Volume 14, Number 1, February 2023, pages 1-3


Biomarker Research in World Journal of Oncology

Kazuaki Takabea, b, c, d, e, f, g, Matthew G.K. Benescha

aDepartment of Surgical Oncology, Roswell Park Comprehensive Cancer Center, Buffalo, NY 14263, USA
bDepartment of Surgery, University at Buffalo Jacobs School of Medicine and Biomedical Sciences, The State University of New York, Buffalo, NY 14263, USA
cDepartment of Breast Surgery and Oncology, Tokyo Medical University, Tokyo 160-8402, Japan
dDepartment of Gastroenterological Surgery, Yokohama City University Graduate School of Medicine, Yokohama, Kanagawa 236-0004, Japan
eDepartment of Surgery, Niigata University Graduate School of Medical and Dental Sciences, Niigata, Japan
fDepartment of Breast Surgery, Fukushima Medical University, Fukushima, Japan
gCorresponding Author: Kazuaki Takabe, Roswell Park Comprehensive Cancer Center, Buffalo, NY 14263, USA

Manuscript submitted February 18, 2023, accepted February 21, 2023, published online February 26, 2023
Short title: Biomarker Research in World Journal of Oncology
doi: https://doi.org/10.14740/wjon1577

In this issue of World Journal of Oncology, Desai et al review carcinoembryonic antigen (CEA), carbohydrate antigen-19-9 (CA19-9), CA125, prostate surface antigen (PSA) and other cancer biomarkers [1], and Chen et al report vascular endothelial growth factor-C (VEGF-C) as a lung adenocarcinoma prognostic biomarker [2]. Biomarker research has gained such popularity during the last 30 years that the publication count on the topic increases exponentially every year.

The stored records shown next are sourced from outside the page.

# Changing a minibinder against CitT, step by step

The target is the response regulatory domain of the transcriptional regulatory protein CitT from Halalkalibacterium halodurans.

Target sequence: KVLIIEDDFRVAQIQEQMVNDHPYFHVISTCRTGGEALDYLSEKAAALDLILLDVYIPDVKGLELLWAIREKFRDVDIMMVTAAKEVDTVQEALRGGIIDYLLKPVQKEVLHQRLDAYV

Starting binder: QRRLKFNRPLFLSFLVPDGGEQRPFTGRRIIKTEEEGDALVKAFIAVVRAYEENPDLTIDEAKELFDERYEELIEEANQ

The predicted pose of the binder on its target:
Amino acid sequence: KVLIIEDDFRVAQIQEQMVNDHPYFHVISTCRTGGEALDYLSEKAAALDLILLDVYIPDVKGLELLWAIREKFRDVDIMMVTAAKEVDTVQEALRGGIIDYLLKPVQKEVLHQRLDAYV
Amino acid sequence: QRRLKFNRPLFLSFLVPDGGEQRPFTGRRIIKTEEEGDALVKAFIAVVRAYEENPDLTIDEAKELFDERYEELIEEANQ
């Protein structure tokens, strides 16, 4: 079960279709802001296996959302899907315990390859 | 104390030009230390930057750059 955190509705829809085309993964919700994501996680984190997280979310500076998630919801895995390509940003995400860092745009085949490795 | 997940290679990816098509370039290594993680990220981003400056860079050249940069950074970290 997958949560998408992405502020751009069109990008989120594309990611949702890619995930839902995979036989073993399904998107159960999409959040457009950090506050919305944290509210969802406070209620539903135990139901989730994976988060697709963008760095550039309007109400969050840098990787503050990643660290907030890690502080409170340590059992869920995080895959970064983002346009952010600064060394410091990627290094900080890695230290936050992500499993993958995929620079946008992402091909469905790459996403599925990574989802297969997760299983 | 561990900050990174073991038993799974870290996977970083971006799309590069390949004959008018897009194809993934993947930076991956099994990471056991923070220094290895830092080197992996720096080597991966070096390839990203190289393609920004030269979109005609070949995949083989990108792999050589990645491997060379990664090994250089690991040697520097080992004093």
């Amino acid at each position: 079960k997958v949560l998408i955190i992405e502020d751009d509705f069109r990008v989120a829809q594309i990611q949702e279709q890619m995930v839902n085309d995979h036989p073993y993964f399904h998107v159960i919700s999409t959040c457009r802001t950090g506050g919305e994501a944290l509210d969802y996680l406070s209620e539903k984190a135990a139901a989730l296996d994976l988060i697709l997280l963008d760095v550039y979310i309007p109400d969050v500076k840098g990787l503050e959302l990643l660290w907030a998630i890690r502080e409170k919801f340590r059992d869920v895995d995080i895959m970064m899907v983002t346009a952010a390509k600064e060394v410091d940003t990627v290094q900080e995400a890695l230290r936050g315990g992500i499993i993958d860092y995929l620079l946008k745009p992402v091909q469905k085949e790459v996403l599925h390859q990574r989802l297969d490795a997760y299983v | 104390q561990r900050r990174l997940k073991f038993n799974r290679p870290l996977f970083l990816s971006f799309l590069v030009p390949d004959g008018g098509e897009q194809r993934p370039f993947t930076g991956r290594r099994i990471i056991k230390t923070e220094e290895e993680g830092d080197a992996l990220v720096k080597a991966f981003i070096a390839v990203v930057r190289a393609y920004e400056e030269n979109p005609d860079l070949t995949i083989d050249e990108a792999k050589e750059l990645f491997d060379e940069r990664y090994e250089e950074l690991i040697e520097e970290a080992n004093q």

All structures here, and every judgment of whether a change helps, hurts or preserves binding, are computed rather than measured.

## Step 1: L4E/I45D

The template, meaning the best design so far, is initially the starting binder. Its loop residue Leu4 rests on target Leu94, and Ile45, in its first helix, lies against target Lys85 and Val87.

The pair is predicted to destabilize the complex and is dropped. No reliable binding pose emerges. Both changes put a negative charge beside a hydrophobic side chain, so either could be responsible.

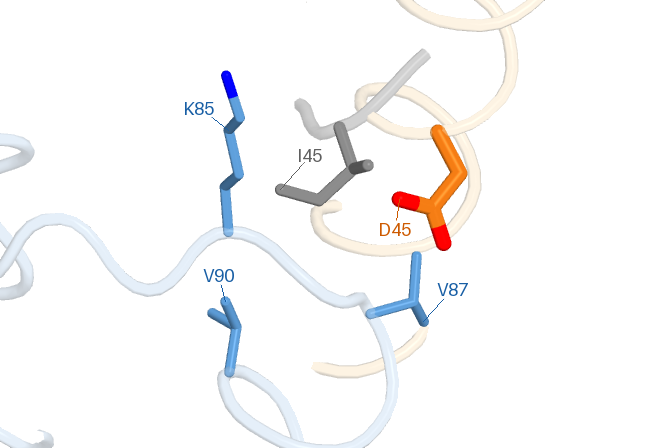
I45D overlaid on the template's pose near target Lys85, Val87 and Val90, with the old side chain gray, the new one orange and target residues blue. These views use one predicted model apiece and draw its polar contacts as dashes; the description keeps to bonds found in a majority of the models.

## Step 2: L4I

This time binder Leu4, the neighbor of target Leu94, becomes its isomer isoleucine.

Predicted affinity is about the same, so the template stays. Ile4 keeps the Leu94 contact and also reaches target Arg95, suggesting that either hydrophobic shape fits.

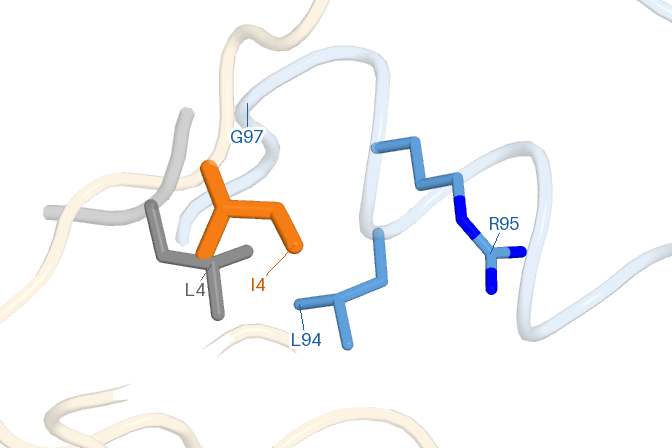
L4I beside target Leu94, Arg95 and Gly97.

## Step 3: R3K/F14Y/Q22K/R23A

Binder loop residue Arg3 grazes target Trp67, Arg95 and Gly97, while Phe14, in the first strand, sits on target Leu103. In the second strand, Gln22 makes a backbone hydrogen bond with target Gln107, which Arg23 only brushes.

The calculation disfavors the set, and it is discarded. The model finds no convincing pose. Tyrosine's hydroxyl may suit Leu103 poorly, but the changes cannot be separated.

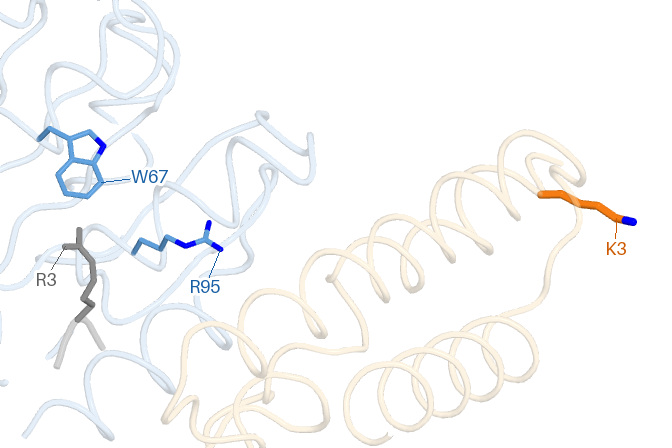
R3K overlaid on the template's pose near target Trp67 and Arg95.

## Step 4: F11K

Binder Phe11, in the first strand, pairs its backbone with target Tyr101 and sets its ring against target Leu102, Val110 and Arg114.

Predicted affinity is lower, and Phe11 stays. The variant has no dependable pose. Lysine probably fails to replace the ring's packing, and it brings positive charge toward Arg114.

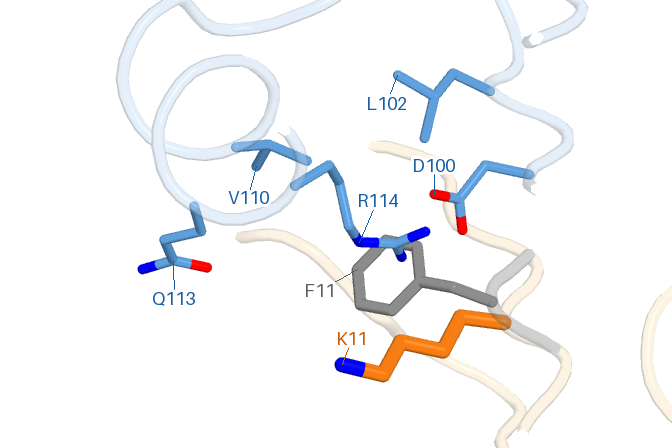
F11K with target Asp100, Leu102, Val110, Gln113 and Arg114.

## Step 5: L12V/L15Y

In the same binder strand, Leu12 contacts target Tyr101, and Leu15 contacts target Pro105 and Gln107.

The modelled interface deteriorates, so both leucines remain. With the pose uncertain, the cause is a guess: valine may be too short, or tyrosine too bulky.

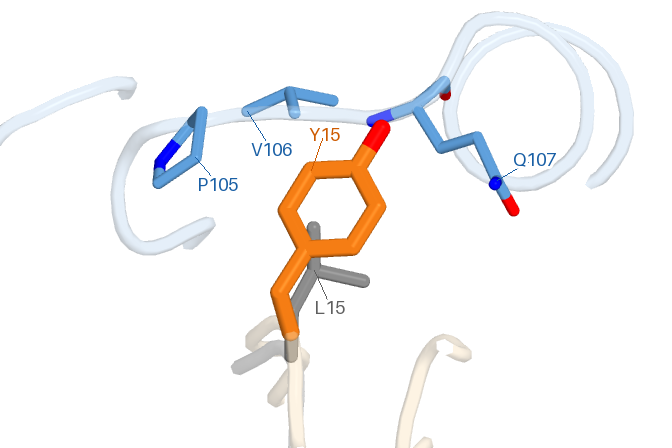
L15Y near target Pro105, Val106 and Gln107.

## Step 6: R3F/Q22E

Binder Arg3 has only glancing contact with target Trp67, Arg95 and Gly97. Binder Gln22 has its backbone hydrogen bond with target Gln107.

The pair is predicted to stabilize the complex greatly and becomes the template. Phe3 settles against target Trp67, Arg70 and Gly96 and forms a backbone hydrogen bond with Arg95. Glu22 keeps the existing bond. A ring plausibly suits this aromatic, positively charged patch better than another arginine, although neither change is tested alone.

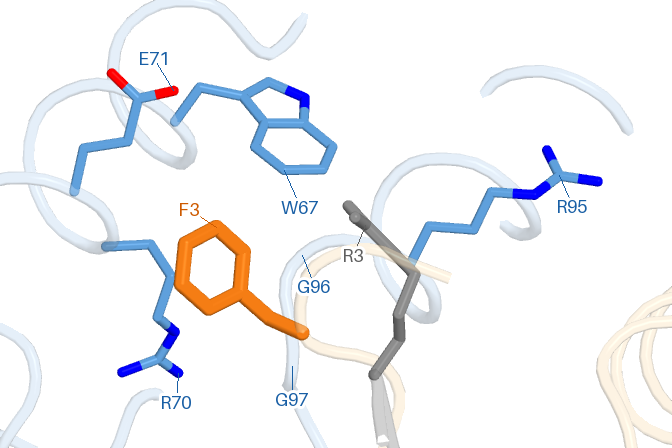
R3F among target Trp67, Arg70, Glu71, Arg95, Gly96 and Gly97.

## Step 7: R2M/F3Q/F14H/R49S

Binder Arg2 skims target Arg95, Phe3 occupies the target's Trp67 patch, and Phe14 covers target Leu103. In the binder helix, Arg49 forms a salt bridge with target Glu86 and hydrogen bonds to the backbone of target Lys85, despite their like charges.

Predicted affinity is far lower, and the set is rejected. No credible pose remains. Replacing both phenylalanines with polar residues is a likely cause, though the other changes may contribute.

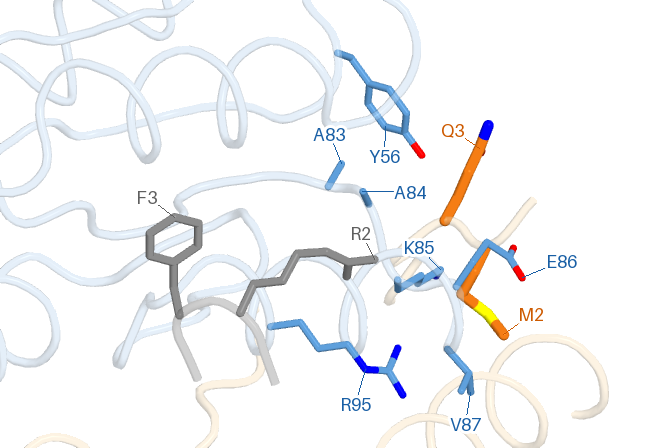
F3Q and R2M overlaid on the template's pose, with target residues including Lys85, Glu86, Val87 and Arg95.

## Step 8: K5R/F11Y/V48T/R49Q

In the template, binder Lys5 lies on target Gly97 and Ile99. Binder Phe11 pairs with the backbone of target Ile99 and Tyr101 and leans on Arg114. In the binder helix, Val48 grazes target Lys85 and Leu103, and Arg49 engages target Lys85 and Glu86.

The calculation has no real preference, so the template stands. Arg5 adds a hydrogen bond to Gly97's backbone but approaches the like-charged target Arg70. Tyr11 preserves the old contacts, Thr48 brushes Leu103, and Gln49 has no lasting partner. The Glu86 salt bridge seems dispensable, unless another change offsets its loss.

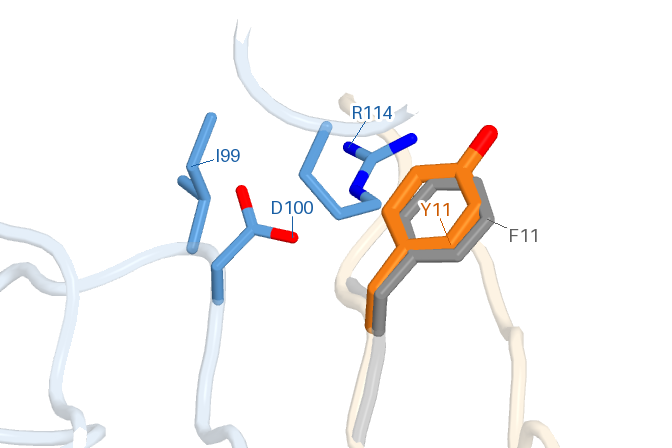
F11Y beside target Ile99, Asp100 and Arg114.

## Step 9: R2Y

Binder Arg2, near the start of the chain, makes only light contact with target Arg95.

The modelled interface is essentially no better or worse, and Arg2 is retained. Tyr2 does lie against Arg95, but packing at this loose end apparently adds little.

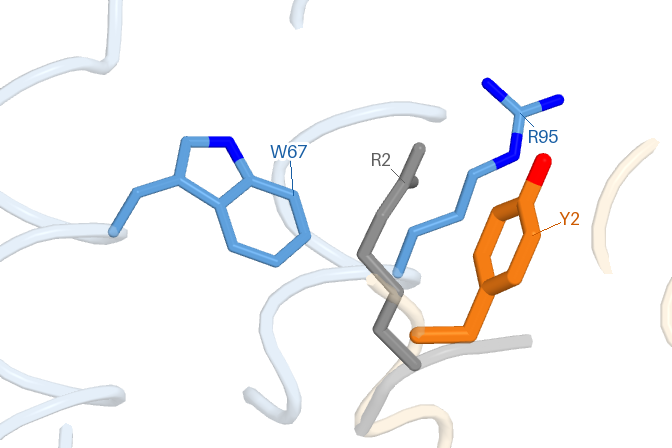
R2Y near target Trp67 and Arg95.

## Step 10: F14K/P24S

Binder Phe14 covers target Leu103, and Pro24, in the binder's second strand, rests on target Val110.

There were more than 74,000 publications in 2022 alone, and more than 1,100,000 manuscripts total with the keyword “biomarker” searchable in the PubMed database (searched February 2023). According to the United States National Cancer Institute, “biomarker” is defined as “A biological molecule found in blood, other body fluids, or tissues that is a sign of a normal or abnormal process, or of a condition or disease. A biomarker may be used to see how well the body responds to a treatment for a disease or condition.” As such, cancer biomarkers can be functionally classified into diagnostic (screening) biomarkers, prognostic biomarkers, and predictive biomarkers, where the latter two are the ones that most people presume when the word “biomarker” is used in the context of cancer management. It is important to note that prognostic biomarkers are associated with cancer outcomes, while predictive biomarkers discriminate response to therapy. For instance, cancer staging defined by the American Joint Committee on Cancer (AJCC) is a prognostic biomarker, such that patients with stage IV cancer have worse survival compared to the other stages. Chen et al claim that VEGF-C is a prognostic biomarker because they found that when its gene expression was low, it was associated with better overall survival in lung adenocarcinoma. One example of a predictive biomarker is programmed death-ligand 1 (PD-L1) expression because anti-PD1 immunotherapy targets that mechanism, although it is reported that some patients respond to the therapy even without detectable PD-L1 expression for unknown reasons. Purwanto et al reported in World Journal of Oncology that PD-L1 gene expression was associated with worse overall survival in Indonesian triple-negative breast cancer patients who did not receive anti-PD1 immunotherapy, and thus PD-L1 was evaluated as a prognostic biomarker in this case [3]. This finding was not replicated in Mexican women [4].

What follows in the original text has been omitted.